Former Phoenician Rick Ross, a cult expert and founder/executive director of the Ross A. Ross Institute of New Jersey, said Up With People does not fit the accepted criteria of a dangerous cult, mainly because former members don't seek outside help and the organization doesn't try to stop members from leaving.

He likens Up With People to fraternities and sororities - tight-knit organizations that exert measures of control and conformity without stepping over the line.

"The complaints just aren't there," Ross said. Up With People "just doesn't fit the criteria."

In addition to his cult allegation, Roos said Up With People was an anti-gay organization when he was a member. Public displays of affection were forbidden and gays weren't allowed to room with one another.

"Those were just social norms. We never had any policies one way or another," Erley said of Roos' experience. "As norms changed and there was a social acceptance of coming out of the closet with your sexual orientation, Up With People changed. We have plenty of openly gay staff."

He said Up With People discourages all public displays of affection in order to foster a sense of unity rather than having members pair off and close themselves off.

Up With People began in the 1960s as a counterpoint to student protests over the Vietnam War. Casts travel the world to spread positive messages of peace. More than 20,000 men and women from 89 countries have visited 3,600 communities in 38 countries.

Based in Denver, where it moved from its original location of Tucson in 1993, the organization accepts performers 18 to 29 and charges tuition of more than $14,000 for a six-month tour. Cast members stay with host families rather than at hotels.

Storey said her film is fair and notes the positive aspects of Up With People, such as ethnic diversity, virtuous and peaceful messages and its role in expanding communications by visiting China in 1978 and the Soviet Union in 1984.

She became interested in the history of Up With People because her husband, William, was a member in the 1960s and she wanted to let former members tell the history of the group.

However, in the director's statement on her Web site, Storey said she was unnerved by Up With People executives.

"It was like being around the Borg from 'Star Trek': resistance was futile, and the crew had to assimilate or die," Storey wrote.

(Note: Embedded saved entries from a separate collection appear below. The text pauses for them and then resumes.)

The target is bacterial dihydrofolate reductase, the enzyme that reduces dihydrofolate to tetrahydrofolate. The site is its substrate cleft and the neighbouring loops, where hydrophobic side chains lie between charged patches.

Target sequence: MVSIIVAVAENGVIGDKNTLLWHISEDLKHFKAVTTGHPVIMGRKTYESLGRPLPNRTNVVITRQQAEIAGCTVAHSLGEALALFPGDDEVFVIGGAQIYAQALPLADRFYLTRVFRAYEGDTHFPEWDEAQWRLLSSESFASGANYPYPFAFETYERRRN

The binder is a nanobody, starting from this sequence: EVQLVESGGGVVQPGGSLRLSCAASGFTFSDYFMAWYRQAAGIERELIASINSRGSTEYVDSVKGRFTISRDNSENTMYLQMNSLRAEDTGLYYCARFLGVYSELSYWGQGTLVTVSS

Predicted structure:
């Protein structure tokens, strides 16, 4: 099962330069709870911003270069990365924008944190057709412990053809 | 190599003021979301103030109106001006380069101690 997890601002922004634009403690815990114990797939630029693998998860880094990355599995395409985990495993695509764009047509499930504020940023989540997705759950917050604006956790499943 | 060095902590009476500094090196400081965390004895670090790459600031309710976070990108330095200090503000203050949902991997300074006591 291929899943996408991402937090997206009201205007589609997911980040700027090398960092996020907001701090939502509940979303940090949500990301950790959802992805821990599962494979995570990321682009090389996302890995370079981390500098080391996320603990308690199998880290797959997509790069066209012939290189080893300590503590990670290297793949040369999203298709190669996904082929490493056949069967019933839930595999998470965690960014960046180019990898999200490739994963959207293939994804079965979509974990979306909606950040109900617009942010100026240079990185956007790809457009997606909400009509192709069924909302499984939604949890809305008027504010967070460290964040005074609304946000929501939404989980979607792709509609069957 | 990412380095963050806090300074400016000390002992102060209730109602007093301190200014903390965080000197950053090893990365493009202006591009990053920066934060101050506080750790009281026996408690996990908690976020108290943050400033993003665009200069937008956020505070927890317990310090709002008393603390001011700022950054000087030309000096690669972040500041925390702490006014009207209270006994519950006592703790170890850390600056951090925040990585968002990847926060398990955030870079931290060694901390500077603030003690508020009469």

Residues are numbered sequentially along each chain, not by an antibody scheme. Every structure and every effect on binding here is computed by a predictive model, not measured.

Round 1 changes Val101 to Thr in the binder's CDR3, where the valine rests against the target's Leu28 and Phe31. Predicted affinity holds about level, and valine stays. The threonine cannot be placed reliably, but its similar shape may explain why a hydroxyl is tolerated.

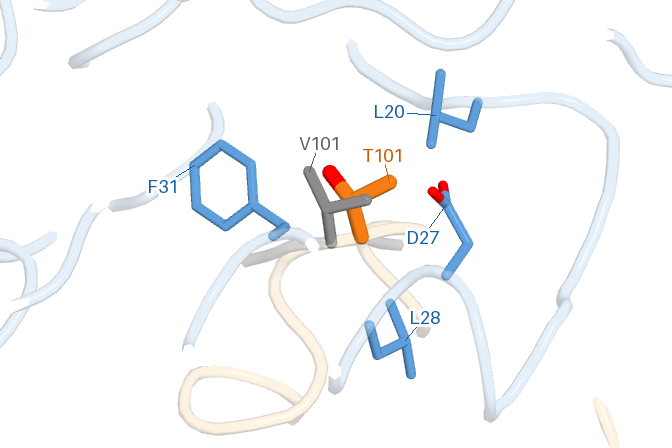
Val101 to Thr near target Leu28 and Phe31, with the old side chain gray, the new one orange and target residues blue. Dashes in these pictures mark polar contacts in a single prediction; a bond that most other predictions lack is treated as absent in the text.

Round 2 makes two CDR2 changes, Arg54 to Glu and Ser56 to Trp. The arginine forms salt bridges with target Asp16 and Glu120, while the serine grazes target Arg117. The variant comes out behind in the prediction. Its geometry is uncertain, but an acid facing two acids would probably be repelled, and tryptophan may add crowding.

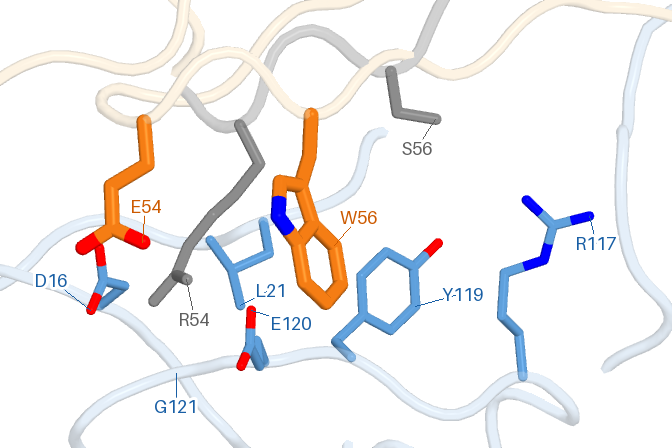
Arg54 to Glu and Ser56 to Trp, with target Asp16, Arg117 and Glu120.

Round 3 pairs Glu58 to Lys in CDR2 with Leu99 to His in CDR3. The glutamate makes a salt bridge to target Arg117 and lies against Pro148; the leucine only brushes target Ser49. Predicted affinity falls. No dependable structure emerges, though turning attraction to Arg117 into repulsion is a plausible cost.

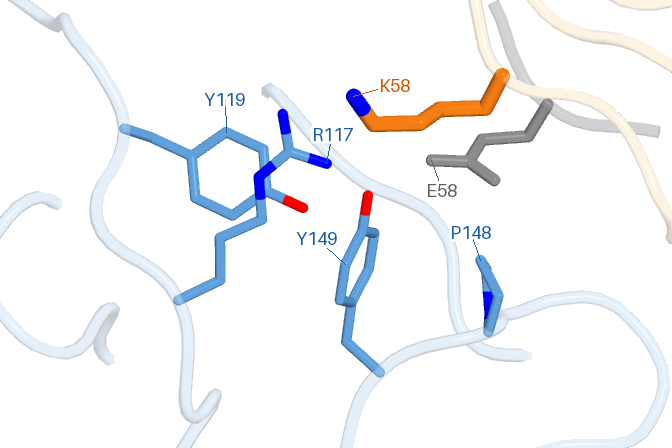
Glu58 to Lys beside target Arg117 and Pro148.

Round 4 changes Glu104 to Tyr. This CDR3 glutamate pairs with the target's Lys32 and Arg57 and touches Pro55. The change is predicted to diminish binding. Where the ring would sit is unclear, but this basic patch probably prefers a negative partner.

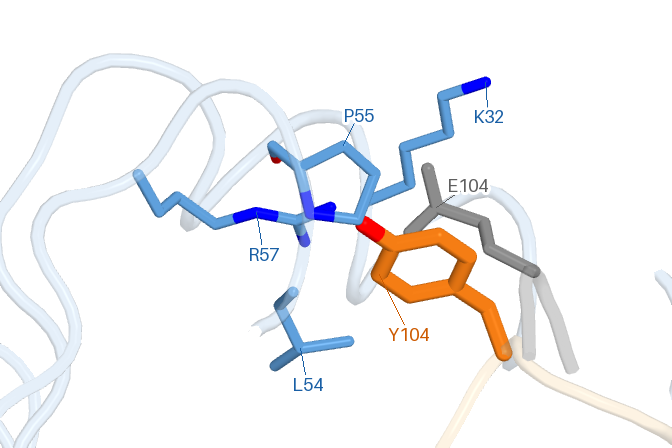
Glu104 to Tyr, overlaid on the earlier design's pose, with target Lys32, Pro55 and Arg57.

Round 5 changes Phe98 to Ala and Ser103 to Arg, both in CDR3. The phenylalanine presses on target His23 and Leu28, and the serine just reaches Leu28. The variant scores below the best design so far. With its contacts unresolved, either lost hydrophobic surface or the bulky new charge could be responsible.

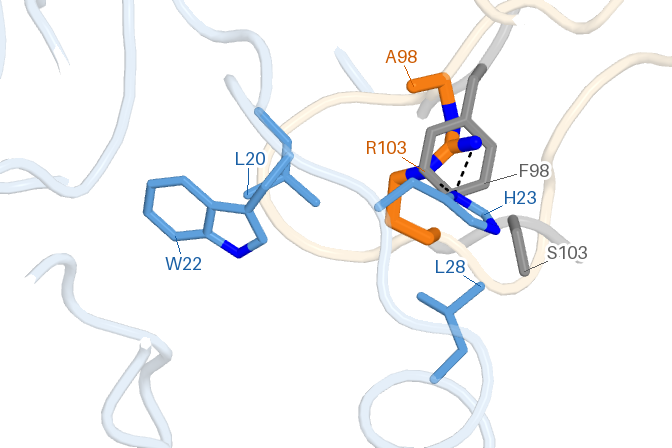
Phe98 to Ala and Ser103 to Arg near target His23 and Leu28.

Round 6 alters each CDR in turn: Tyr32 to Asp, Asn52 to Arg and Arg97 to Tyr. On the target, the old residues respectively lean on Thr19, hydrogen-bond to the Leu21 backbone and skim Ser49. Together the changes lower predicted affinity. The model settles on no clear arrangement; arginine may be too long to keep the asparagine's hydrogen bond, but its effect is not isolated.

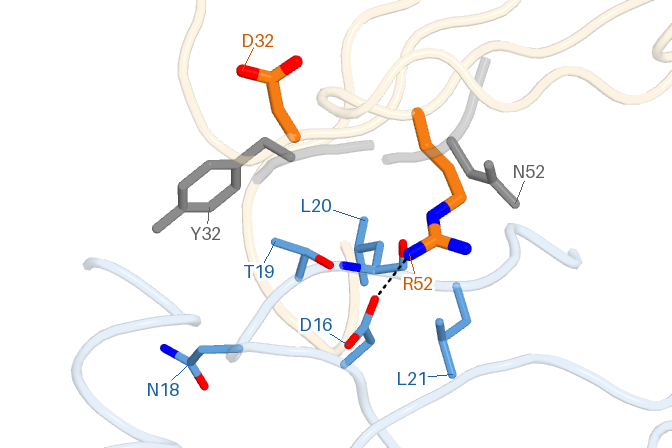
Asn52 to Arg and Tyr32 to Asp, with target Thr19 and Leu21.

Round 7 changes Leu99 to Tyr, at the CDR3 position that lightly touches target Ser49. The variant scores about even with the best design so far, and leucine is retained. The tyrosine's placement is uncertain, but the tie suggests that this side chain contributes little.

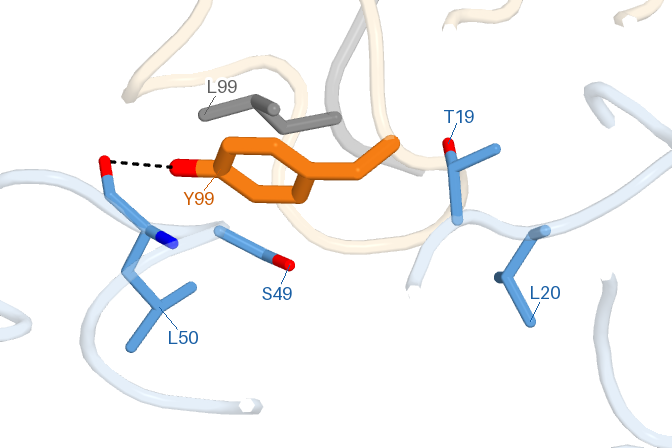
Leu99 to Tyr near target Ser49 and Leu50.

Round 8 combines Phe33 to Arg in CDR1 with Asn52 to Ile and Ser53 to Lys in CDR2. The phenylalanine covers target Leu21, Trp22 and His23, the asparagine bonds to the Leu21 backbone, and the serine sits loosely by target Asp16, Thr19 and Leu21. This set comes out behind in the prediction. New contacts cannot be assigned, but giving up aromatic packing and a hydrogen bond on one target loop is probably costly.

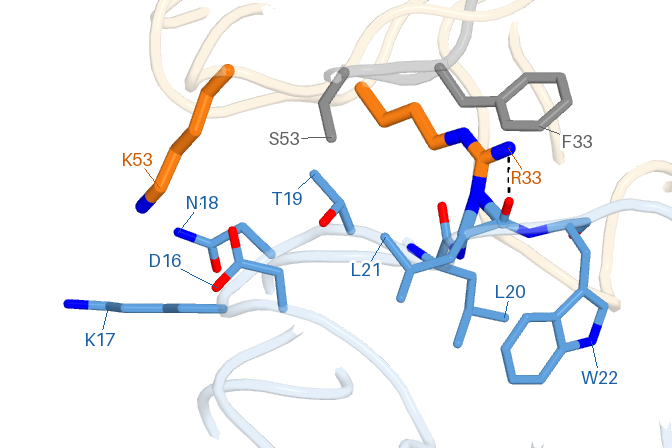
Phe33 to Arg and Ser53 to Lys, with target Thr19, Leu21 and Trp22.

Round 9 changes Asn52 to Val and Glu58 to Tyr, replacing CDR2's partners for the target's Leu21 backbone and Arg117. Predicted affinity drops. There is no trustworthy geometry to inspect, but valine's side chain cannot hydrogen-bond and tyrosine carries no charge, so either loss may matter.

Storey stopped short of calling Up With People a cult herself.

"We attended annual alumni reunions," she said, "that were like Amway conventions on steroids."

Donation

Up With People is donating its archives, including paper documents, videos, photographs and news clippings, to the University of Arizona. The donation includes organizational archives and personal papers from founder J. Blanton Belk and his wife, Elizabeth "Betty" Belk, as well as organizational papers from the Up With People Alumni Association. The collection, which will reside in the Special Collections area of the UA Main Library, is currently in Denver and will be transferred to the UA over the next year.